[Collected data entries]
■ ■ ■ ■ ■ ■ ■

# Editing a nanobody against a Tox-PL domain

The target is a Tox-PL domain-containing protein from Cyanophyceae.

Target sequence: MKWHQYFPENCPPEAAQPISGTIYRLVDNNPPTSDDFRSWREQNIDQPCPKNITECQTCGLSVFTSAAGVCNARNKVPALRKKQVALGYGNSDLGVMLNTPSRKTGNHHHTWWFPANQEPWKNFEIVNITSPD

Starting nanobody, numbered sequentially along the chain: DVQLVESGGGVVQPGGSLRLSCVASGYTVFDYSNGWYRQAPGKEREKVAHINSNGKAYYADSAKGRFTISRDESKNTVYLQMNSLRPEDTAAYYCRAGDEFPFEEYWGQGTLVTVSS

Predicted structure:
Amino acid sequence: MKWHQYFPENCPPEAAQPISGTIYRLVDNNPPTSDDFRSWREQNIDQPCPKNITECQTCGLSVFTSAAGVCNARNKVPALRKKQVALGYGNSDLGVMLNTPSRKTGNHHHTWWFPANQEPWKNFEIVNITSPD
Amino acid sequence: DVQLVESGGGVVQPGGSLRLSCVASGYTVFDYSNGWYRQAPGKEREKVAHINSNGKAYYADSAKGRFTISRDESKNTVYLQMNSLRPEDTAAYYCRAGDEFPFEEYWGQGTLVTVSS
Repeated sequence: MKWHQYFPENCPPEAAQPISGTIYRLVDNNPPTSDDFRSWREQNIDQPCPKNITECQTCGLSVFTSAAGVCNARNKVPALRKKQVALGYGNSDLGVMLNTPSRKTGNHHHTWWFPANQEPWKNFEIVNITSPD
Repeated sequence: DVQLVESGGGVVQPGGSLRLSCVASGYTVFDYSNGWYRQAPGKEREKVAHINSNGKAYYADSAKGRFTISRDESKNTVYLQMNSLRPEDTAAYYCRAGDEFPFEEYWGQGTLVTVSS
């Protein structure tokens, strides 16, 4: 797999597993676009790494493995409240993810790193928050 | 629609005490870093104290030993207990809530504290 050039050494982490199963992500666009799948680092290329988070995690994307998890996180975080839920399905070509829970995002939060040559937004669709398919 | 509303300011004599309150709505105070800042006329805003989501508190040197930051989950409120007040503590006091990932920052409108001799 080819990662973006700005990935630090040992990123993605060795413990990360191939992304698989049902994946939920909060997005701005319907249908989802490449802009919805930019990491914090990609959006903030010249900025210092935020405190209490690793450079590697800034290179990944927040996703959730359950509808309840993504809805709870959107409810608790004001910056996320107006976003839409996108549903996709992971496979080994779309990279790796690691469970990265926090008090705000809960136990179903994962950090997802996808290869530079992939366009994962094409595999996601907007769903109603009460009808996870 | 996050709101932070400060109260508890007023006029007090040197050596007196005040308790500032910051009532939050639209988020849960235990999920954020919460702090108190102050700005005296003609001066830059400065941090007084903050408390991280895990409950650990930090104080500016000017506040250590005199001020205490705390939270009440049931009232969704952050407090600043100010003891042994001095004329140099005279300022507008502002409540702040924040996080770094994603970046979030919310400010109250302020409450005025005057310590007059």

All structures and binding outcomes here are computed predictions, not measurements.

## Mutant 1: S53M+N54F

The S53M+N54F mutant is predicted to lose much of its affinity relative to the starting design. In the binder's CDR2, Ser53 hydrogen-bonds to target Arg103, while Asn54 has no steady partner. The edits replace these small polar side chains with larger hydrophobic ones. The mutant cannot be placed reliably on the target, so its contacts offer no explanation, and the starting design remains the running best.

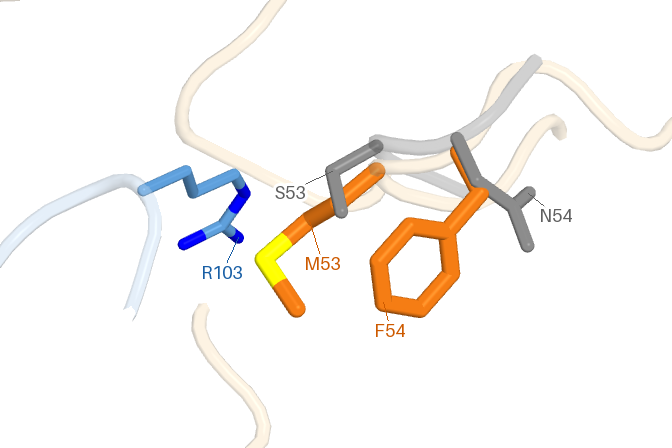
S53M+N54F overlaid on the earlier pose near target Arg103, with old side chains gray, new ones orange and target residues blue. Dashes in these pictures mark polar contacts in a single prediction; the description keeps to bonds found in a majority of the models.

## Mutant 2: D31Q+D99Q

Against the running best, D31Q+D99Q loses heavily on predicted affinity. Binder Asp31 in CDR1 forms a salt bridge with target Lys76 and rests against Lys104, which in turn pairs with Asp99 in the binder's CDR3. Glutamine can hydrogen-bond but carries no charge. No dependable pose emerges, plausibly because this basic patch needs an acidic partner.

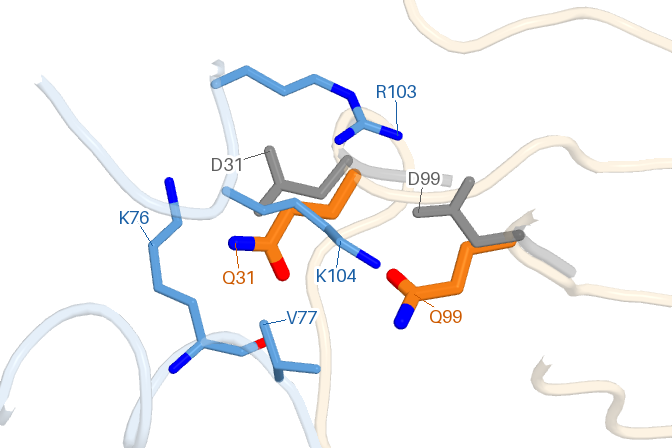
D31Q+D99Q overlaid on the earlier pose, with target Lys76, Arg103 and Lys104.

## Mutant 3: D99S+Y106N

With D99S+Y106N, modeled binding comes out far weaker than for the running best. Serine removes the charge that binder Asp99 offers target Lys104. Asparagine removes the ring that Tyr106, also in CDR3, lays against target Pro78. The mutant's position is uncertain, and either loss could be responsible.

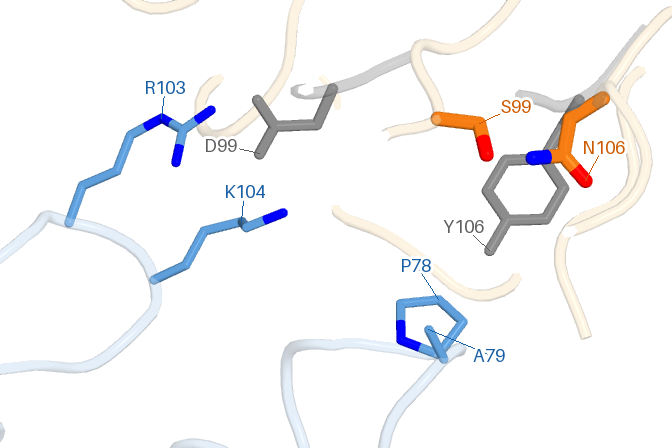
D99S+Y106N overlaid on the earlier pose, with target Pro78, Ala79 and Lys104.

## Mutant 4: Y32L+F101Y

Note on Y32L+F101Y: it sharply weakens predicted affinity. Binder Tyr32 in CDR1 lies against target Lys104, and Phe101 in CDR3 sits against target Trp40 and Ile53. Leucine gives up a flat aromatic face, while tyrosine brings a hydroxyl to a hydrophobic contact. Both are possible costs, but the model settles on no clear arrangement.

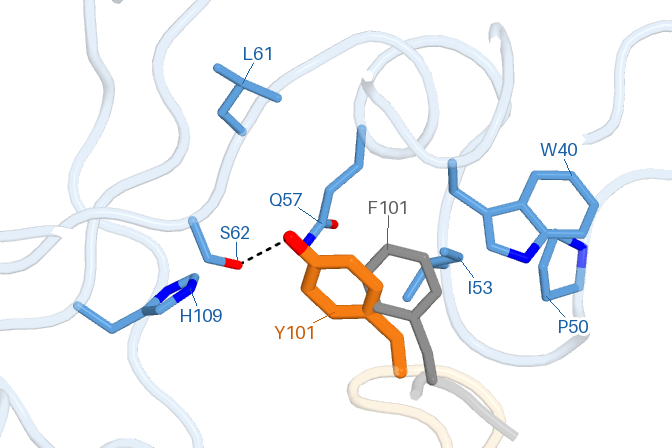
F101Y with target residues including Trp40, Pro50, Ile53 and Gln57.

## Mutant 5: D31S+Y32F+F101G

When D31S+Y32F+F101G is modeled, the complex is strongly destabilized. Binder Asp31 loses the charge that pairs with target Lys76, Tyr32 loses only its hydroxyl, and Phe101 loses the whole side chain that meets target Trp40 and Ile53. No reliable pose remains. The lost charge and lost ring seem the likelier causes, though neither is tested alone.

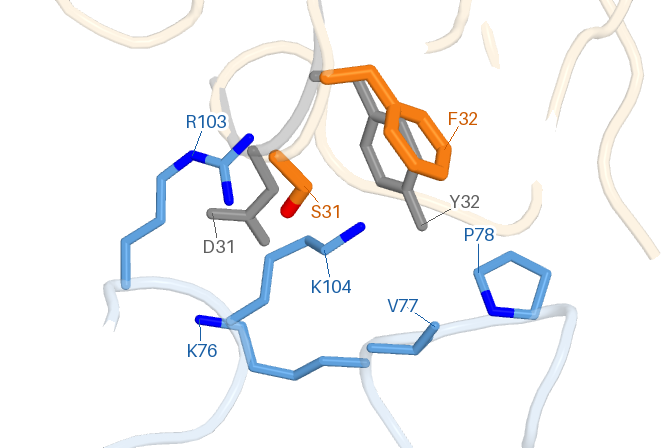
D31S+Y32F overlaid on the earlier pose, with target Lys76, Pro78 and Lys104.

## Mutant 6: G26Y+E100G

■ ■ ■ ■ ■ ■ ■

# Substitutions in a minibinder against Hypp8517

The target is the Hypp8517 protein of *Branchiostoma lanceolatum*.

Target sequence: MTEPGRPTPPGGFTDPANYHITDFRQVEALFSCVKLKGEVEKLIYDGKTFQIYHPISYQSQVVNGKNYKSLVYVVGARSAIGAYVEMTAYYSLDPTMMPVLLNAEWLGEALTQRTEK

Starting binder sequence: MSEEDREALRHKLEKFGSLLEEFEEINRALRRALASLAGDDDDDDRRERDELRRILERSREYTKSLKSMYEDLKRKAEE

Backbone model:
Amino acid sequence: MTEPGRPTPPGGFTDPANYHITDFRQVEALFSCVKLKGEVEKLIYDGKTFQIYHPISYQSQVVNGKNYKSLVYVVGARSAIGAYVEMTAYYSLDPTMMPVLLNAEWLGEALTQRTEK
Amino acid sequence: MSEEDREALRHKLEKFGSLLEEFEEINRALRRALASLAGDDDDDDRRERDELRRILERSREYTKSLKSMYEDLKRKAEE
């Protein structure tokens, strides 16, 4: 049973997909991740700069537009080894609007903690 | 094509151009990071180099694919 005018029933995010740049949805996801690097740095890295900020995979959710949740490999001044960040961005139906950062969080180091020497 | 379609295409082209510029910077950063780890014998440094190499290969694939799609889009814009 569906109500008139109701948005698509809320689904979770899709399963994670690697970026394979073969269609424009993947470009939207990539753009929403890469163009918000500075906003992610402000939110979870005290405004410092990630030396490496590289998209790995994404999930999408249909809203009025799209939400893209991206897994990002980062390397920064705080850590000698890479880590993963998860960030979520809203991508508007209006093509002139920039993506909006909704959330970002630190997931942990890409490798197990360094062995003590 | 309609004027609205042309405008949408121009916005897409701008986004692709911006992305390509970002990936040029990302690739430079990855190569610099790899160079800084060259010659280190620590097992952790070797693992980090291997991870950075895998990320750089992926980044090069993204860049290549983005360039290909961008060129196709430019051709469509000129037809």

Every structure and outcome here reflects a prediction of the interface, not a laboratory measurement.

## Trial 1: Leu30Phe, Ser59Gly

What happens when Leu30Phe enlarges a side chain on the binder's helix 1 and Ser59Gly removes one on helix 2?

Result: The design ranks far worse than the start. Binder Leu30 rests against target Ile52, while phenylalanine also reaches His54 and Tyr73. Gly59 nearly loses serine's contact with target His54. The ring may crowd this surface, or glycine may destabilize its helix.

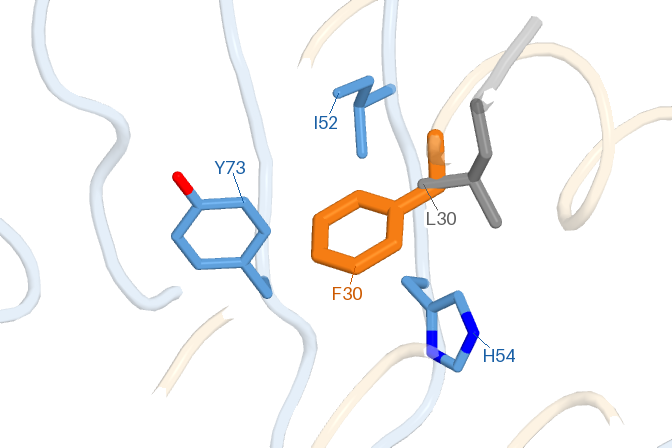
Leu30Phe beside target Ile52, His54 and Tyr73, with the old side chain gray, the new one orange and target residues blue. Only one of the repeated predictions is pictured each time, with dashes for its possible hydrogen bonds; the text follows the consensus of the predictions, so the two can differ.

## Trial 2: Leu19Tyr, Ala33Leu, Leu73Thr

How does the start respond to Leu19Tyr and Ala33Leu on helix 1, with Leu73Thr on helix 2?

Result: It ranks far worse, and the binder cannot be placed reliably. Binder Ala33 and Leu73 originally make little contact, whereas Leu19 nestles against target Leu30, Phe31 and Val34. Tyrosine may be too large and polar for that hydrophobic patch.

■ ■ ■ ■ ■ ■ ■

**Directions**
What you give back must be the stretch above, starting at the line with "## Mutant 1: S53M+N54F" and ending at the line with "The S53M+N54F mutant", copied exactly.

**Answer box**
## Mutant 1: S53M+N54F

The S53M+N54F mutant is predicted to lose much of its affinity relative to the starting design. In the binder's CDR2, Ser53 hydrogen-bonds to target Arg103, while Asn54 has no steady partner. The edits replace these small polar side chains with larger hydrophobic ones. The mutant cannot be placed reliably on the target, so its contacts offer no explanation, and the starting design remains the running best.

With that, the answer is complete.